Augustine taught that God orders all things while preserving human freedom. Prior to 396, he believed predestination was based on God's foreknowledge of whether individuals would believe in Christ, that God's grace was "a reward for human assent". Later, in response to Pelagius, Augustine said that the sin of pride consists in assuming "we are the ones who choose God or that God chooses us (in his foreknowledge) because of something worthy in us", and argued that God's grace causes the individual act of faith.
|
Scholars are divided over whether Augustine's teaching implies double predestination, or the belief God chooses some people for damnation as well as some for salvation. Catholic scholars tend to deny he held such a view while some Protestants and secular scholars have held that Augustine did believe in double predestination. About 412, Augustine became the first Christian to understand predestination as a divine unilateral pre-determination of individuals' eternal destinies independently of human choice, although his prior Manichaean sect did teach this concept. Some Protestant theologians, such as Justo L. González and Bengt Hägglund, interpret Augustine's teaching that grace is irresistible, results in conversion, and leads to perseverance.

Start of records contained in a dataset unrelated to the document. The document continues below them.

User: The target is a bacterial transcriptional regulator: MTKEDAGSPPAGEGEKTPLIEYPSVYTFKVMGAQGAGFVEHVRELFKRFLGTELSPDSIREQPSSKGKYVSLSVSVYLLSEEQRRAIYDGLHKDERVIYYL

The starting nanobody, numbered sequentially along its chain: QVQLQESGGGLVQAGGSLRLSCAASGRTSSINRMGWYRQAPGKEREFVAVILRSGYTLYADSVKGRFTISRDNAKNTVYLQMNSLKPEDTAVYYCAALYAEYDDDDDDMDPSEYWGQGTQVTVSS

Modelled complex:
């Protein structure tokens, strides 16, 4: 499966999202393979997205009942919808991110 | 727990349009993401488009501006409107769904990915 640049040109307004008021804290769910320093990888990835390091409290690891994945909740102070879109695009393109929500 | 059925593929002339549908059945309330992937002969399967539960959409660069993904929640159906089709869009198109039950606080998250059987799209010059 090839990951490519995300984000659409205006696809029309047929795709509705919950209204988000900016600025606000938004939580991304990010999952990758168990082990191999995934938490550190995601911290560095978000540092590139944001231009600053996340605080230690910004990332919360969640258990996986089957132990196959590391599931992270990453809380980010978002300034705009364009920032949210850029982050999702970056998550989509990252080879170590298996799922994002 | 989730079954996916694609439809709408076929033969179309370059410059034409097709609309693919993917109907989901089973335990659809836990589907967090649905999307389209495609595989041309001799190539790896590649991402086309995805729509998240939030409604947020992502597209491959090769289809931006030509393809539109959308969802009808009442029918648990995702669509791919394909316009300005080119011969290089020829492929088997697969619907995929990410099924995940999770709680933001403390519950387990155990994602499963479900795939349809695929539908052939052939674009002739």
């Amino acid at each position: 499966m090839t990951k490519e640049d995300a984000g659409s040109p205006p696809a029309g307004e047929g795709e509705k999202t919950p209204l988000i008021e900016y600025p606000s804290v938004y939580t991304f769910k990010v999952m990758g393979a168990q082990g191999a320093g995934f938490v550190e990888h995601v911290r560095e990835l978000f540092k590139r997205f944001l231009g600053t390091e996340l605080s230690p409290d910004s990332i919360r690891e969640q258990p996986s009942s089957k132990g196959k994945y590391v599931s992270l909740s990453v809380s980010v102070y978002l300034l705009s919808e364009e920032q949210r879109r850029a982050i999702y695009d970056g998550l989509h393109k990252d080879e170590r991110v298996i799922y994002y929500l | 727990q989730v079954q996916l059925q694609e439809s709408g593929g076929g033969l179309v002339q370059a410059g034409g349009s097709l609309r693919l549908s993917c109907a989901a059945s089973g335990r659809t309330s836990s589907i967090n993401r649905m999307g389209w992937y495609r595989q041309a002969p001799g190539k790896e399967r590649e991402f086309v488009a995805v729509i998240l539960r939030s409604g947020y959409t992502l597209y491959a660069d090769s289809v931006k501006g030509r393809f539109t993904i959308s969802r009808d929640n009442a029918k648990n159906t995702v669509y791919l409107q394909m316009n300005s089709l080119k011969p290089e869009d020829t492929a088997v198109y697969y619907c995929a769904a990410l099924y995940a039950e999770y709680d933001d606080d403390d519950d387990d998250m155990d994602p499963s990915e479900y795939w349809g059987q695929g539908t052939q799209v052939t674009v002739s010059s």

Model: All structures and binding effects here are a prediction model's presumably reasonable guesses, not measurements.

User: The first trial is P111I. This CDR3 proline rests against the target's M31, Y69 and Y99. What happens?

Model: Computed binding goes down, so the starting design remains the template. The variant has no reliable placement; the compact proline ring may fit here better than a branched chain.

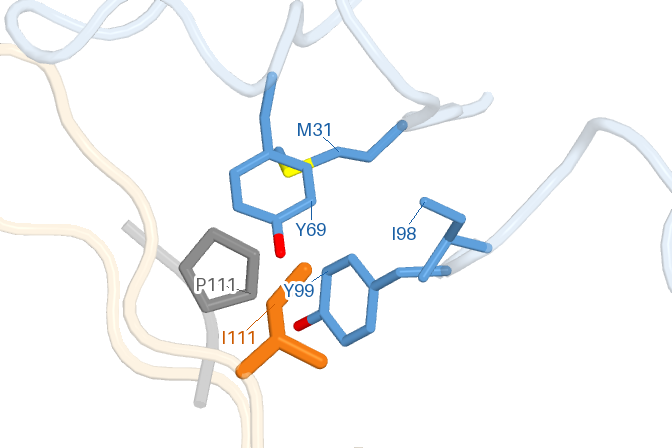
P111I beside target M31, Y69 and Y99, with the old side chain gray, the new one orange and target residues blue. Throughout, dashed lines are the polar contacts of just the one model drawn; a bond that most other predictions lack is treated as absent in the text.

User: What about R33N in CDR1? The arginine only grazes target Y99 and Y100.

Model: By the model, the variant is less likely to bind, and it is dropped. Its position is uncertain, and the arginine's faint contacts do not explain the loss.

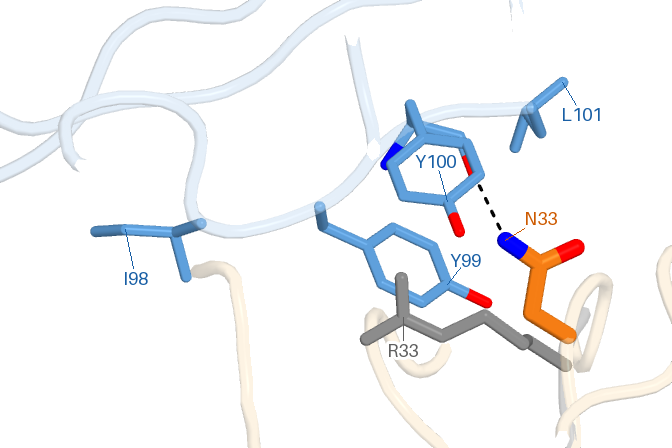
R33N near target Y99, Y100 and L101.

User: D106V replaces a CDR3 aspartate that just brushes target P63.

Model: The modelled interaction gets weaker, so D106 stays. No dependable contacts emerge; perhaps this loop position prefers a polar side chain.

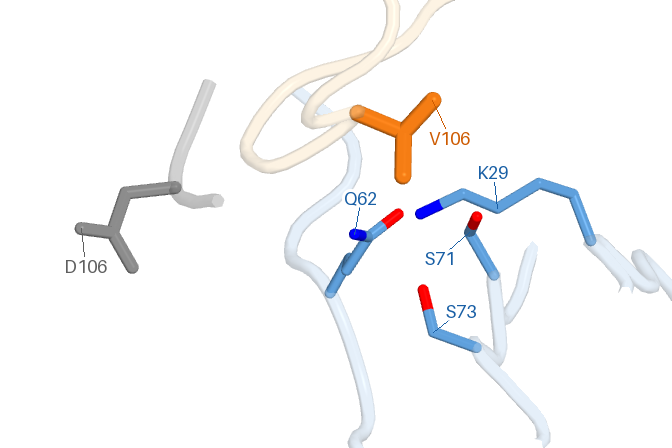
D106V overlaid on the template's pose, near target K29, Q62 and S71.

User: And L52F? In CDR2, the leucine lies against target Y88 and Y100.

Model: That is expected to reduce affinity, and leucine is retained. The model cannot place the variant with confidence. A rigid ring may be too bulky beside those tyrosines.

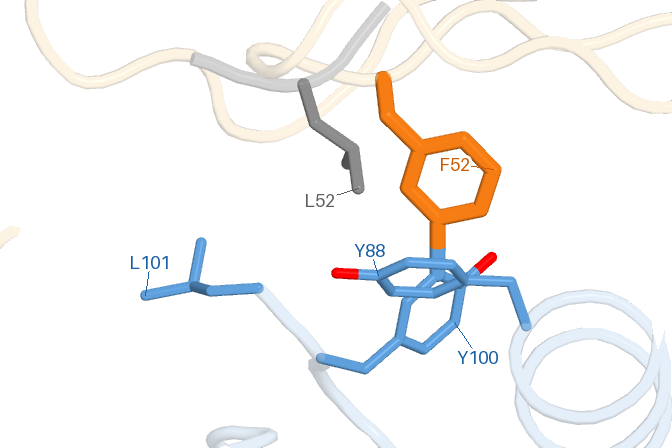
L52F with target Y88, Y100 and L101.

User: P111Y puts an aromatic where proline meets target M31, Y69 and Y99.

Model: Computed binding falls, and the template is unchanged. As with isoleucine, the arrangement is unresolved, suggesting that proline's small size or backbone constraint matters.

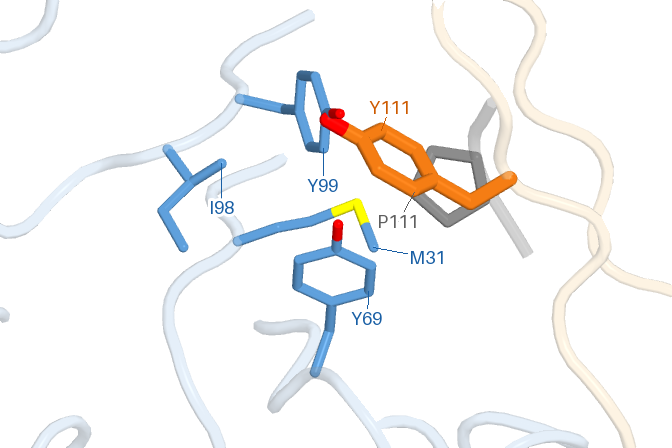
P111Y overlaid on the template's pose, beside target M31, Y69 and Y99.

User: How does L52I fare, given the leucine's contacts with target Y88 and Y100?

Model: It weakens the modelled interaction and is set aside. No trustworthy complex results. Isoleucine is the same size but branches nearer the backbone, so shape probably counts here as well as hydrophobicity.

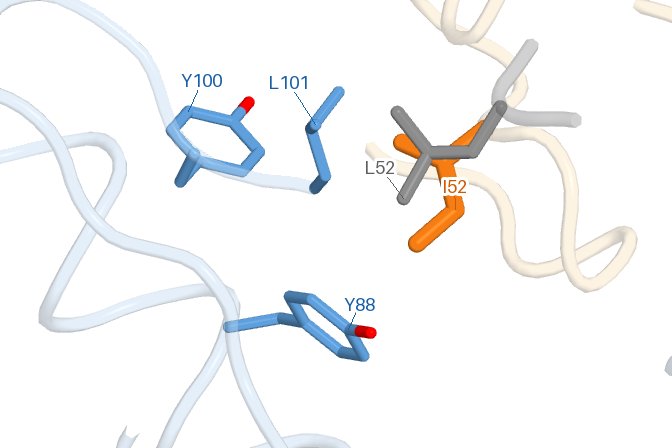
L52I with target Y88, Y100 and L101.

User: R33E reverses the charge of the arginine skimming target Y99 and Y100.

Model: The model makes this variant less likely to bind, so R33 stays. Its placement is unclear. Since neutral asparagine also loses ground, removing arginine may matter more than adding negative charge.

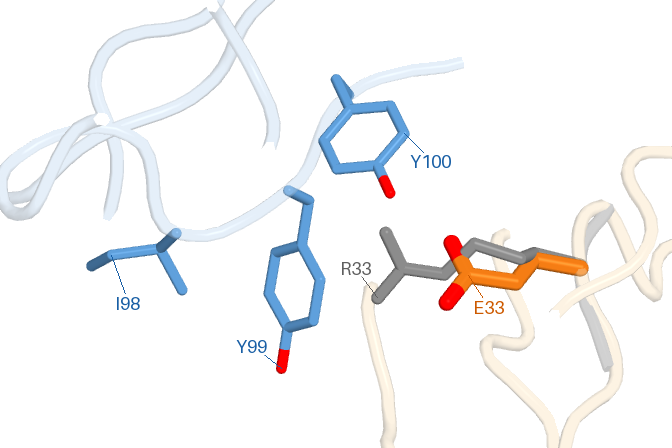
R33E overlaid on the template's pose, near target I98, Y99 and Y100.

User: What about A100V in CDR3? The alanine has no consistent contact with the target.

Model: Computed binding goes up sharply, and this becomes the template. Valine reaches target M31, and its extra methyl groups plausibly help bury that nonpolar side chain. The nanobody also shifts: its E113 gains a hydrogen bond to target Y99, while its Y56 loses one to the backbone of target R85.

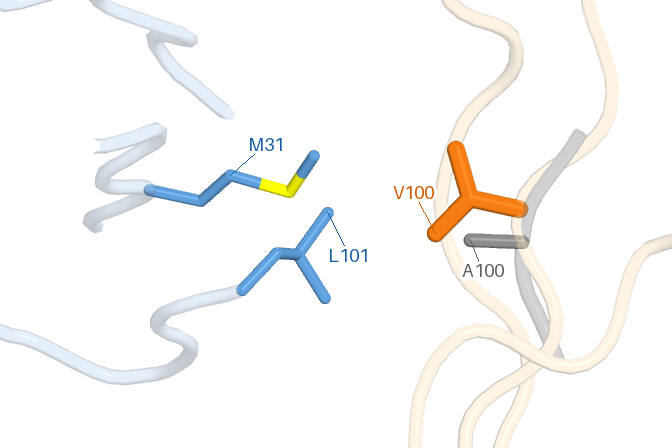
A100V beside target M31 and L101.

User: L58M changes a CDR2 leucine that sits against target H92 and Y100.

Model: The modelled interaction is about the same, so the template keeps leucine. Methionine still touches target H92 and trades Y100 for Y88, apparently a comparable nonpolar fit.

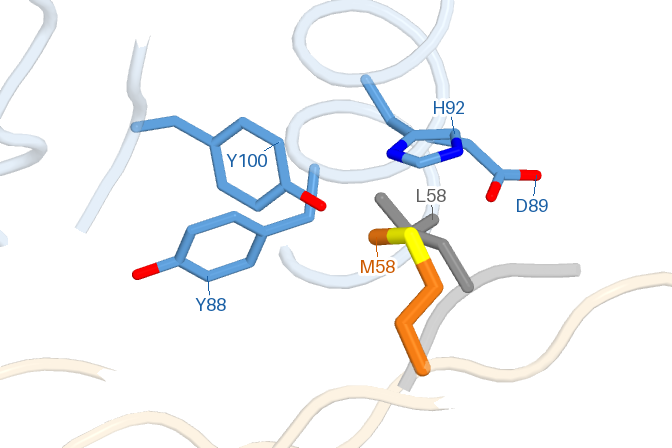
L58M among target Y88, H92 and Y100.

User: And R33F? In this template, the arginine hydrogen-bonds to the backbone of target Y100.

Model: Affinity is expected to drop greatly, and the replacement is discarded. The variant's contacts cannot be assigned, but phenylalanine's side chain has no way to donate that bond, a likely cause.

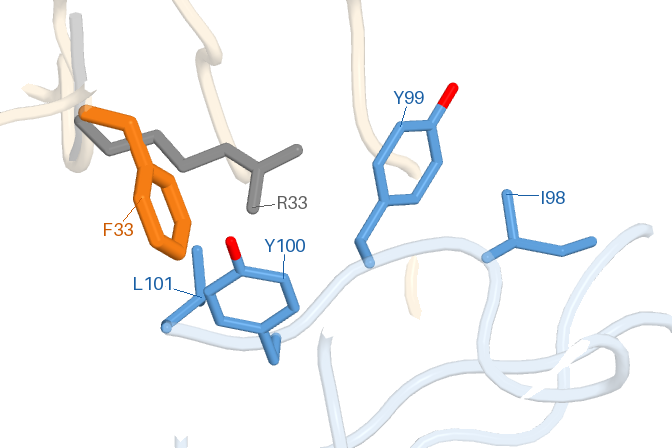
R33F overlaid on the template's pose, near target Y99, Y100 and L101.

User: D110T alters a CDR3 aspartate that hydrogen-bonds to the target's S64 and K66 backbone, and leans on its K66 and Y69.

In "On Rebuke and Grace" ("De correptione et gratia"), Augustine wrote: "And what is written, that He wills all men to be saved, while yet all men are not saved, may be understood in many ways, some of which I have mentioned in other writings of mine; but here I will say one thing: He wills all men to be saved, is so said that all the predestinated may be understood by it, because every kind of men is among them."
|
Speaking of the twins Jacob and Esau, Augustine wrote in his book "On the Gift of Perseverance", "[I]t ought to be a most certain fact that the former is of the predestinated, the latter is not."
Sacramental theology.
Also in reaction to the Donatists, Augustine developed a distinction between the "regularity" and "validity" of the sacraments. Regular sacraments are performed by clergy of the Catholic Church, while sacraments performed by schismatics are considered irregular. Nevertheless, the validity of the sacraments does not depend upon the holiness of the priests who perform them ("ex opere operato"); therefore, irregular sacraments are still accepted as valid provided they are done in the name of Christ and in the manner prescribed by the Church. On this point, Augustine departs from the earlier teaching of Cyprian, who taught that converts from schismatic movements must be re-baptised. Augustine taught that sacraments administered outside the Catholic Church, though true sacraments, avail nothing. However, he also stated that baptism, while it does not confer any grace when done outside the Church, does confer grace as soon as one is received into the Catholic Church.
|
Subsets and Splits
No community queries yet
The top public SQL queries from the community will appear here once available.